I've been mulling this over for a few days. I rarely go to the theatre; if I do, it's to the pantomime, which I love more than anyone else, especially if it is small, regional, and the leading lady is getting rather long in the tooth. Generally, I avoid it like the plague, and I particularly dislike musicals and especially the awful cheesy version of Grease that I went to see in the West End a few years ago. I almost forgot- there was a really good play called A Play What I Wrote; that was brilliant, especially as on the day we went, the guest actor was Miranda Richardson, who played the Queen in Blackadder. It made me weep with laughter, and a chronically ill member of our party guffawed all the way through.

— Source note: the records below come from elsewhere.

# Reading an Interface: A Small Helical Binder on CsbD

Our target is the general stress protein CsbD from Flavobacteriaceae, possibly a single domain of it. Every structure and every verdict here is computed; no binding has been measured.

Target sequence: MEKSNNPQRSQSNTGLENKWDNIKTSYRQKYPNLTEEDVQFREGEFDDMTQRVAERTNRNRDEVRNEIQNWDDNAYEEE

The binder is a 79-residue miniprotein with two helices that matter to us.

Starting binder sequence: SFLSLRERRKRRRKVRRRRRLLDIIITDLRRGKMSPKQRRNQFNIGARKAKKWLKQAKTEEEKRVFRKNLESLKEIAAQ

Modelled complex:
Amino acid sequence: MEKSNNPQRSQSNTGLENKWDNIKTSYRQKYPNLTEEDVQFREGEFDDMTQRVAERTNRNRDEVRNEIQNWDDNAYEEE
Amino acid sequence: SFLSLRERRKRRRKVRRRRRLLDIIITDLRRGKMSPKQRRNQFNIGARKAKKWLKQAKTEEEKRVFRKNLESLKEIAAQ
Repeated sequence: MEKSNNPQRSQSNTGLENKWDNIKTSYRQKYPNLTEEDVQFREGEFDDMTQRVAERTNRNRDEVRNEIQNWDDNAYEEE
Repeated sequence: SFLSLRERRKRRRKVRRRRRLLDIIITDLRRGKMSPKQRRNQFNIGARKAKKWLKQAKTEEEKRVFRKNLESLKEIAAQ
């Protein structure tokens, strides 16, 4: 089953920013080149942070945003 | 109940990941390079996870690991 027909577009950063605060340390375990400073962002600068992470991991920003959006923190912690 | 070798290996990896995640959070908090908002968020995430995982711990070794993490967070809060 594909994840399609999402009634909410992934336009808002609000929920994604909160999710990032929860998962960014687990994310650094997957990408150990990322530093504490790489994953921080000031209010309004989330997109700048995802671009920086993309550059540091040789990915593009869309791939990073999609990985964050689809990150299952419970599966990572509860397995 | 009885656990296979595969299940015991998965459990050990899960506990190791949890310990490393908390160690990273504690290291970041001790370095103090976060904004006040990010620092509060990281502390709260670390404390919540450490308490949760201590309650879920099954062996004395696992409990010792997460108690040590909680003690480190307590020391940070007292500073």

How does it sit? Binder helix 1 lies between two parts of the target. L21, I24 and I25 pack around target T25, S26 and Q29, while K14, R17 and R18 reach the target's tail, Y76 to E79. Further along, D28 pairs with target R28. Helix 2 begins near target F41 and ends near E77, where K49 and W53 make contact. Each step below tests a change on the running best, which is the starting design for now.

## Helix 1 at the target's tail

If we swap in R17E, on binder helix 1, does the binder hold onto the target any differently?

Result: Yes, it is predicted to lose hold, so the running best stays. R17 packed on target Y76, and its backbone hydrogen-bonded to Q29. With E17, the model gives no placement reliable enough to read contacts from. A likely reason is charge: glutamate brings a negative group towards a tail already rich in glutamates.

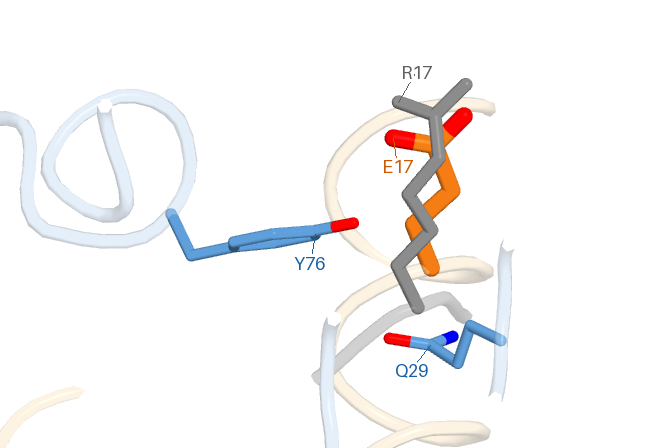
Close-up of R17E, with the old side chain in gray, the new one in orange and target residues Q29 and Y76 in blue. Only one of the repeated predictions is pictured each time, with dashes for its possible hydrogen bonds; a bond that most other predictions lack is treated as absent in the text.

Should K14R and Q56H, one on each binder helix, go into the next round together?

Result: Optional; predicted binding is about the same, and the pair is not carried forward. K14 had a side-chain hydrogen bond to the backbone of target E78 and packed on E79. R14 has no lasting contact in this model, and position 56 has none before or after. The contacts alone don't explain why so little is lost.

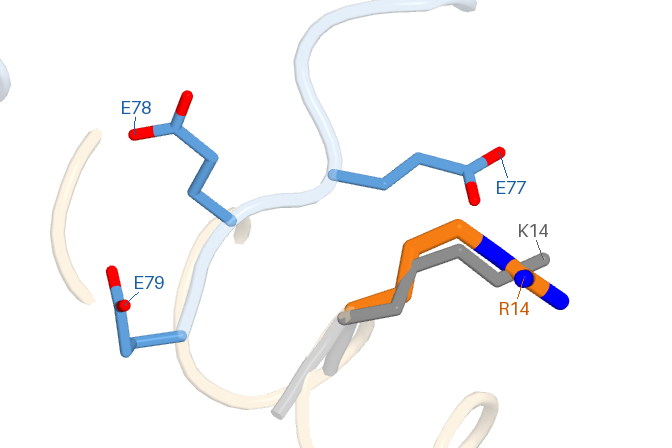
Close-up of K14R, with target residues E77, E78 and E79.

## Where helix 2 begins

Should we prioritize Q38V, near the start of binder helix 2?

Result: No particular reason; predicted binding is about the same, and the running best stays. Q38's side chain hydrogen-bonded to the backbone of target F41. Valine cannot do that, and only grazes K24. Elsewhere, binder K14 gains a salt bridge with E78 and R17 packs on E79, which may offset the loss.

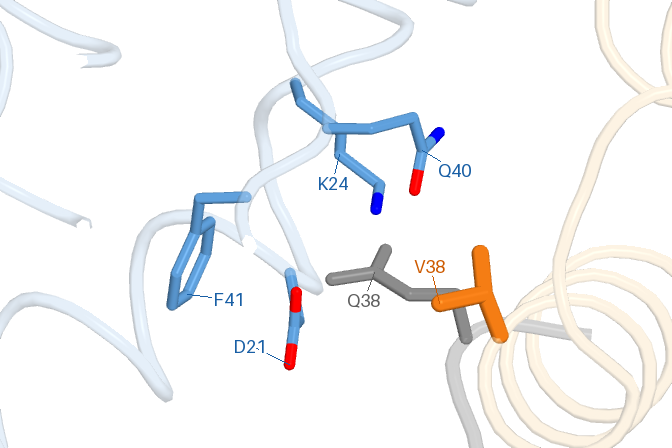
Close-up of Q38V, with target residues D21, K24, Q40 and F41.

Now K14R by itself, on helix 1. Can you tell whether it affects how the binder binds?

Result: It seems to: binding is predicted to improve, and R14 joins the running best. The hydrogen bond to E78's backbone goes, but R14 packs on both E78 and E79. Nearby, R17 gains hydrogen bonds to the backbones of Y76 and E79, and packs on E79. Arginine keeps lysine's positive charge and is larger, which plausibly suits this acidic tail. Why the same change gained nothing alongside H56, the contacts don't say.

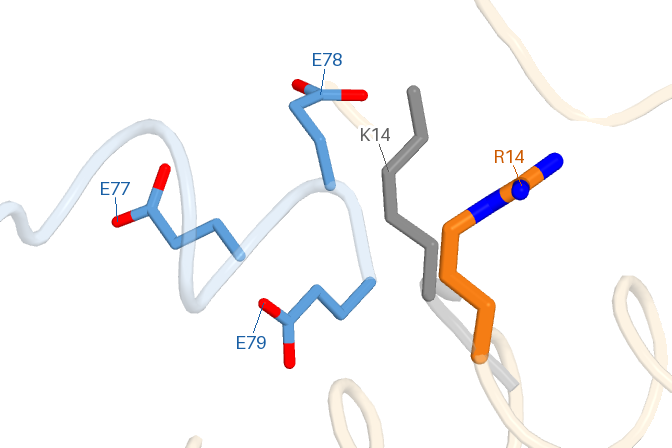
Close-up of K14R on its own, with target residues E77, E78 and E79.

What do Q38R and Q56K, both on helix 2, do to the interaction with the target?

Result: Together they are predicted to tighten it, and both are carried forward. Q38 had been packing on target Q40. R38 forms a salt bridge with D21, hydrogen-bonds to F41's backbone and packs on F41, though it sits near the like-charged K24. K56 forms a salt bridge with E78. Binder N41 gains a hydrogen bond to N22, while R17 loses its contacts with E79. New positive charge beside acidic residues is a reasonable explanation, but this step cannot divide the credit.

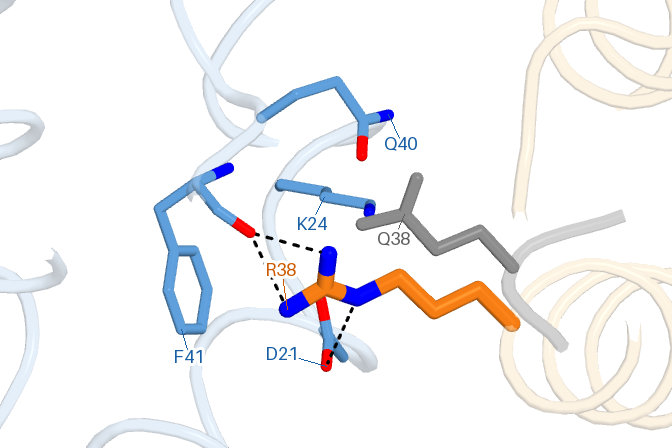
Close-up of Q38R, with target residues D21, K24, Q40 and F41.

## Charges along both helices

Anyway... Sara, who used to play percussion and sing in No Man's Band, a pre-punk all-female Brighton band, invited me to make up a group of people to go to see this play at the Riverside Theatre in Hammersmith; her sister had devised it, directed it and was also acting in it. Sara's such fun, I couldn't say no ( A New Day was written about her), even though I had misgivings, and wasn't sure I could sit through an hour and forty minutes without fidgeting or falling asleep and snoring.
Well, I did neither of those things. It was a very funny play, is a kind of sly way sometimes, and a boisterous way at others. It had been devised on the internet by British and Slovenian actors. It was very feminist without telling anybody- the nudity (lots of it) was male and at at one point, when I thought 'Oh no, they are going to show the tits now', a woman's body was revealed to show flesh-coloured binding on her chest and a hilarious fake willy-and-balls set made of beige nylon.

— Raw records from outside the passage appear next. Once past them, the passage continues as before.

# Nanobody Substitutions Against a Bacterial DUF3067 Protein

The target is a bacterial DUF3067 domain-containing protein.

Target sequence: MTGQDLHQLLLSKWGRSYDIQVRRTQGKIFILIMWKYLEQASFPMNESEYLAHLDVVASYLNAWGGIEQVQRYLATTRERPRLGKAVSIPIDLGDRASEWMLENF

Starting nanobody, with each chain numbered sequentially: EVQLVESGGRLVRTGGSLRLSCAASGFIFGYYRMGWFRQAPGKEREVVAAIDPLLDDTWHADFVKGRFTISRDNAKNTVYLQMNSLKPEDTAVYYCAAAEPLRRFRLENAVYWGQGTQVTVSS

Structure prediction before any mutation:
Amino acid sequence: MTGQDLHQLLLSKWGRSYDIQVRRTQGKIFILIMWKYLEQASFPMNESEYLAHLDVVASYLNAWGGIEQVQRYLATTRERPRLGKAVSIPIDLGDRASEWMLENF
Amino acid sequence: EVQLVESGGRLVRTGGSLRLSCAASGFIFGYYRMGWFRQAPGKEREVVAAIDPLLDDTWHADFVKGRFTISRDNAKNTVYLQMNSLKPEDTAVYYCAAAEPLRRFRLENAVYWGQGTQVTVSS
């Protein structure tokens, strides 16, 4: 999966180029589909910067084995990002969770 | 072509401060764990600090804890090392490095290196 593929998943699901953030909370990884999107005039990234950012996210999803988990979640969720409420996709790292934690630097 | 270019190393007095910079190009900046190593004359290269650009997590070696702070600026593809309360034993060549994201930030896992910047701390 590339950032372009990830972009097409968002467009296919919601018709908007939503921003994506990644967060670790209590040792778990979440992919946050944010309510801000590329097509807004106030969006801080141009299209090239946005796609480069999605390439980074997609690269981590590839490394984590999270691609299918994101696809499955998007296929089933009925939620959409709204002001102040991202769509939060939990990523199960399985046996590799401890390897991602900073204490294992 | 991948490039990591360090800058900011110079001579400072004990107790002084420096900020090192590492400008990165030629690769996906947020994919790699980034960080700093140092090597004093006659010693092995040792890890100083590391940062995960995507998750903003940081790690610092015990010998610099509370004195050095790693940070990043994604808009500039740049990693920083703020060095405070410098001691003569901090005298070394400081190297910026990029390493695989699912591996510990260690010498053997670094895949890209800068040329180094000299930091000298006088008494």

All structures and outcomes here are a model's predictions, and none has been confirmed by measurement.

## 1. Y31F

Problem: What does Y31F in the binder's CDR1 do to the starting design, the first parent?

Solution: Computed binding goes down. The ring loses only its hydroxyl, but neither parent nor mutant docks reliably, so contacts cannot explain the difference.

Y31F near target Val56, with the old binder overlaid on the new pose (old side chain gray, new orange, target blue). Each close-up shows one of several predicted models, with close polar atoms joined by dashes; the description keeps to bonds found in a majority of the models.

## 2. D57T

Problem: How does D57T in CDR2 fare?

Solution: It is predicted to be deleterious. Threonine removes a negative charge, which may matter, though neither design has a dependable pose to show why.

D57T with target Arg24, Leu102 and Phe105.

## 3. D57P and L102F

There was one pillow fight (looked like a hundred pillows) in which the women buried the men, and a later one where the men buried the women. Sometimes there seemed to be too much writhing, but then there were some very funny 'to camera' type confessions, a dual text with words projected n the backcloth (often mocking the storyline), and constant translation into Slovenian which sometimes turned the English words into a joke, just by clever use of facial expression.
What did I think? It was very well done, and I found the actors' faces fascinating. I didn't feel enlightened, but I did feel amused, and the wry cynicism poked fun at both men and women, highlighting cliche without resorting to it. I didn't fall asleep, snore, burp, fart or doodle; it was interesting all the way through, so I didn't look at my watch; there was something very up-to-the-minute about it, as though all the ideas were hot off the press, and it was really energetic. So for a rare foray to the theatre, it was definitely worth it, and all the better for catching up with Sara too.